Navy Capt. Jim Seaman, an A-6 Intruder pilot, died in 2018 at age 61 of lung cancer. His widow Betty Seaman was part of a group that lobbied Congress and the Pentagon for years to look into the number of cancers aviators and ground crews face

Even with the wider approach, the Pentagon cautioned that the actual number of cancer cases was likely to be even higher because of gaps in the data, which it said it would work to remedy.

The study ‘proves that it’s well past time for leaders and policymakers to move from skepticism to belief and active assistance,’ said retired Air Force Col. Vince Alcazar, a member of the Red River Valley Fighter Pilots Association

Alcazar serves on his association’s medical issues committee, which had lobbied the Pentagon and Congress for help

The study was required by Congress in the 2021 defense bill. Now, because higher rates were found, the Pentagon must conduct an even bigger review to try to understand why the crews are getting sick.

Isolating potential causes is difficult, and the Pentagon was careful to note that this study ‘does not imply that military service in air crew or ground crew occupations causes cancer,’ said the report.

This is ‘because there are multiple potential confounding factors that could not be controlled for in this analysis,’ such as family histories, smoking, or alcohol use.

But aviation crews have long asked for the Pentagon to examine the environmental factors they are exposed to.

They include jet fuels and solvents used to clean and maintain jet parts, sensors, and their power sources in aircraft nose cones, and the huge radar systems on the decks of the ships they land on.

When Navy Capt. Jim Seaman would come home from a deployment aboard an aircraft carrier, his gear would reek of jet fuel, his widow Betty Seaman said.

The A-6 Intruder pilot died in 2018 at age 61 of lung cancer. Betty Seaman still has his gear stored, and it still smells of fuel, ‘which I love,’ she said.

She and others wonder if there’s a link. She said crews would talk about how even the ship’s water systems would smell of fuel.

She and others have mixed feelings about finally seeing in data what they have suspected for years about the aviation cancers.

But ‘it has the potential to do a lot of good as far as early communication, early detection,’ Seaman said.

A melanoma, a big worry for pilots, who have significantly higher rates of skin cancer, likely as they are exposed to elevated levels of ultraviolet light

The study found that when crew members were diagnosed with cancer, they were more likely to survive than members of the general population.

That may be because they were diagnosed earlier due to regular required medical checkups and were in better health because of military fitness requirements.

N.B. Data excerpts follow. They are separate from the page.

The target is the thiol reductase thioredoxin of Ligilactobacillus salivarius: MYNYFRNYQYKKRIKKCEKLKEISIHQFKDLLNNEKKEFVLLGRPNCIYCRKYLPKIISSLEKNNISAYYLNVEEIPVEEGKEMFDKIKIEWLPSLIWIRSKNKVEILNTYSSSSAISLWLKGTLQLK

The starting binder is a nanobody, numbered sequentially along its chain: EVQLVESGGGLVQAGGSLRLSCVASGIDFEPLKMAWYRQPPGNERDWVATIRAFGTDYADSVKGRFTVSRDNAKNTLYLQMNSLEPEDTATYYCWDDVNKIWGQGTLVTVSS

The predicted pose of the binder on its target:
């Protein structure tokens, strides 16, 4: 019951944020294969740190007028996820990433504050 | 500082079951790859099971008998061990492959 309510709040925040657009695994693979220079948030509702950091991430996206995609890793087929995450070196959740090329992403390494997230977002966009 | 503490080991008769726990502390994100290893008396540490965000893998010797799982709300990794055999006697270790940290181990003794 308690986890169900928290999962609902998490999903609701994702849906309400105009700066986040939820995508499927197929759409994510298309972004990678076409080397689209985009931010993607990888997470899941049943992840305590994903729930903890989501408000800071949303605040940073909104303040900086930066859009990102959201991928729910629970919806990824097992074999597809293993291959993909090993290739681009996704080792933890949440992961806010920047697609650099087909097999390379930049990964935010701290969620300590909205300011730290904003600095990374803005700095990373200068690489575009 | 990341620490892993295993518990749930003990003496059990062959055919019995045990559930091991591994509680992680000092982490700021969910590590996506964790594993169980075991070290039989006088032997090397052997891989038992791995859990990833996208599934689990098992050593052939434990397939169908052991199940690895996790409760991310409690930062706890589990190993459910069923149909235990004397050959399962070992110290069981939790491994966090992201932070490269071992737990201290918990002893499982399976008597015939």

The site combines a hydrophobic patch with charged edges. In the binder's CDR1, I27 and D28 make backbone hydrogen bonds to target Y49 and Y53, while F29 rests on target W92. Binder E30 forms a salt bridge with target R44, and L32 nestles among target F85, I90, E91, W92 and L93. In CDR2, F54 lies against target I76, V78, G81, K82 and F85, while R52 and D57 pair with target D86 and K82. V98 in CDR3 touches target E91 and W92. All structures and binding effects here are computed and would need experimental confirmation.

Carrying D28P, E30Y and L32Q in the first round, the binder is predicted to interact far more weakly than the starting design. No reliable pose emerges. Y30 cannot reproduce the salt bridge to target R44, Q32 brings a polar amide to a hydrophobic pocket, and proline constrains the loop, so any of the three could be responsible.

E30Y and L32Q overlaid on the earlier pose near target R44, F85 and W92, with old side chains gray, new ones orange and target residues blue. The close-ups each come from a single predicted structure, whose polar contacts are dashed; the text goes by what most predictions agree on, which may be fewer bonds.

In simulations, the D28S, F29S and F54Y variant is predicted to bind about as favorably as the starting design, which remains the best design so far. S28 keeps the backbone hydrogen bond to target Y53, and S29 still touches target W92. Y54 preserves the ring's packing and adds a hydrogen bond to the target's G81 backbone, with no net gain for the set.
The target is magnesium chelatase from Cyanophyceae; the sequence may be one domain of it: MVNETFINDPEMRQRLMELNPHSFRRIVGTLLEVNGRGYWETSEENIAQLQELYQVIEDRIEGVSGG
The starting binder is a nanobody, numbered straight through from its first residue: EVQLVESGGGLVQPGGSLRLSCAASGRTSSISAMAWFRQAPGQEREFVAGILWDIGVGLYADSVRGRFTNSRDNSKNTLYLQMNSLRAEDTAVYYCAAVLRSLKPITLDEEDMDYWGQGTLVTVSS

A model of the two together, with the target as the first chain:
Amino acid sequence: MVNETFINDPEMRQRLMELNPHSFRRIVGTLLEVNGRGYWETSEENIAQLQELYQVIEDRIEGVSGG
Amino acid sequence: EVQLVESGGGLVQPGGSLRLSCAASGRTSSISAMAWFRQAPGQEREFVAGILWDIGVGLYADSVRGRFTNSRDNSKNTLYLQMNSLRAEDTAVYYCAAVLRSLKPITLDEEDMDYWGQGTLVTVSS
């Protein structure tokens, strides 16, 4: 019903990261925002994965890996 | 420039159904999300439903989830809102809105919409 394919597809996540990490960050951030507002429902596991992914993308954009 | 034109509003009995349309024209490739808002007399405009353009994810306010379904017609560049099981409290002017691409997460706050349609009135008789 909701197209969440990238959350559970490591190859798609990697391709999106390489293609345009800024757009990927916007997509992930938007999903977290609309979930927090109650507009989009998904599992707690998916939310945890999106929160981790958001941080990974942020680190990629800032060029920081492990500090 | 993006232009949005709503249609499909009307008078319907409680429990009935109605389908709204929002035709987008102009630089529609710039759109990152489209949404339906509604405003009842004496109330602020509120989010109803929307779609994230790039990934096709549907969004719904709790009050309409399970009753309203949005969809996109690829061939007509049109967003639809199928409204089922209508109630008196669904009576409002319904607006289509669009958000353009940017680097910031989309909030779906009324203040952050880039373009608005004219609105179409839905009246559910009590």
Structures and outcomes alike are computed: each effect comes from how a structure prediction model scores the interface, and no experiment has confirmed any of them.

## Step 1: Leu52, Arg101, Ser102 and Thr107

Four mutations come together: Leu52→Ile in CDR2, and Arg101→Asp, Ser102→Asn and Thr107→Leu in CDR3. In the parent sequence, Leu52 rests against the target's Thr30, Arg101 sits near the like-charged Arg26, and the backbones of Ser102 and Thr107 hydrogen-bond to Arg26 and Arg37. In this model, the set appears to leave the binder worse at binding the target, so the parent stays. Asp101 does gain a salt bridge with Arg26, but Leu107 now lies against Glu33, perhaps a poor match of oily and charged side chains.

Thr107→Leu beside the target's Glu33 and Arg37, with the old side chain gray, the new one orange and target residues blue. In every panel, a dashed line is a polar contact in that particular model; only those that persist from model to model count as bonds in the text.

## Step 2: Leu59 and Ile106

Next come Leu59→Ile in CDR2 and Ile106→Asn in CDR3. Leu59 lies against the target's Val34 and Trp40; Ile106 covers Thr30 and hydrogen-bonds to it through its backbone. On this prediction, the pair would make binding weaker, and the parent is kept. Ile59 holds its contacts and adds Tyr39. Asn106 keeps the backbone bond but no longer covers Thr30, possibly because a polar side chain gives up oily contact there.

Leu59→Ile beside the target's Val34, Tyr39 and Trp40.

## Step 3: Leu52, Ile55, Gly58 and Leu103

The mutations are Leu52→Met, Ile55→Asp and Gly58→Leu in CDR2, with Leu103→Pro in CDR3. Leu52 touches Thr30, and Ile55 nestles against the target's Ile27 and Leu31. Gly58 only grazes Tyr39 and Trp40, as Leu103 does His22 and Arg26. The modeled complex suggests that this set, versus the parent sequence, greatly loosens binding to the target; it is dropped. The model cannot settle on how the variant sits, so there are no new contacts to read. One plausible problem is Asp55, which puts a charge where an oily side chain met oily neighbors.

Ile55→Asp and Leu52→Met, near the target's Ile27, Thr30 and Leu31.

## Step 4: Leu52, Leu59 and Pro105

The Pentagon acknowledged that the study had gaps that likely led to an undercount of cancer cases.

The military heath system database used in the study did not have reliable cancer data until 1990, so it may not have included pilots who flew early-generation jets in the prior decades.

The study also did not include cancer data from the Department of Veterans Affairs or state cancer registries, meaning it misses some people who got sick after their service ended.

Navy A-6 Intruder pilot Jim Seaman did not regret his service, even if it may have been linked to the lung cancer that killed him, according to his widow

To remedy that, the Pentagon is now going to pull data from those registries to add to the total count, the study said.

The second phase of the study will try to isolate causes.

The 2021 bill requires the Defense Department not only to identify ‘the carcinogenic toxicants or hazardous materials associated with military flight operations,’ but also determine the type of aircraft and locations where diagnosed crews served.

After her husband got sick, Betty Seaman asked him if he would have chosen differently, knowing his service might be linked to his cancer.

‘I flat-out asked Jim. And he, without hesitation, said, ‘I would have still done it.’

The US military has been rocked by a number of cancer scares in recent years.

The Pentagon is probing cases of blood cancer among missile teams at nuclear weapons silos in Montana and veterans have reported toxic exposures in everything from contaminated water in California to burn pits in Iraq and Afghanistan.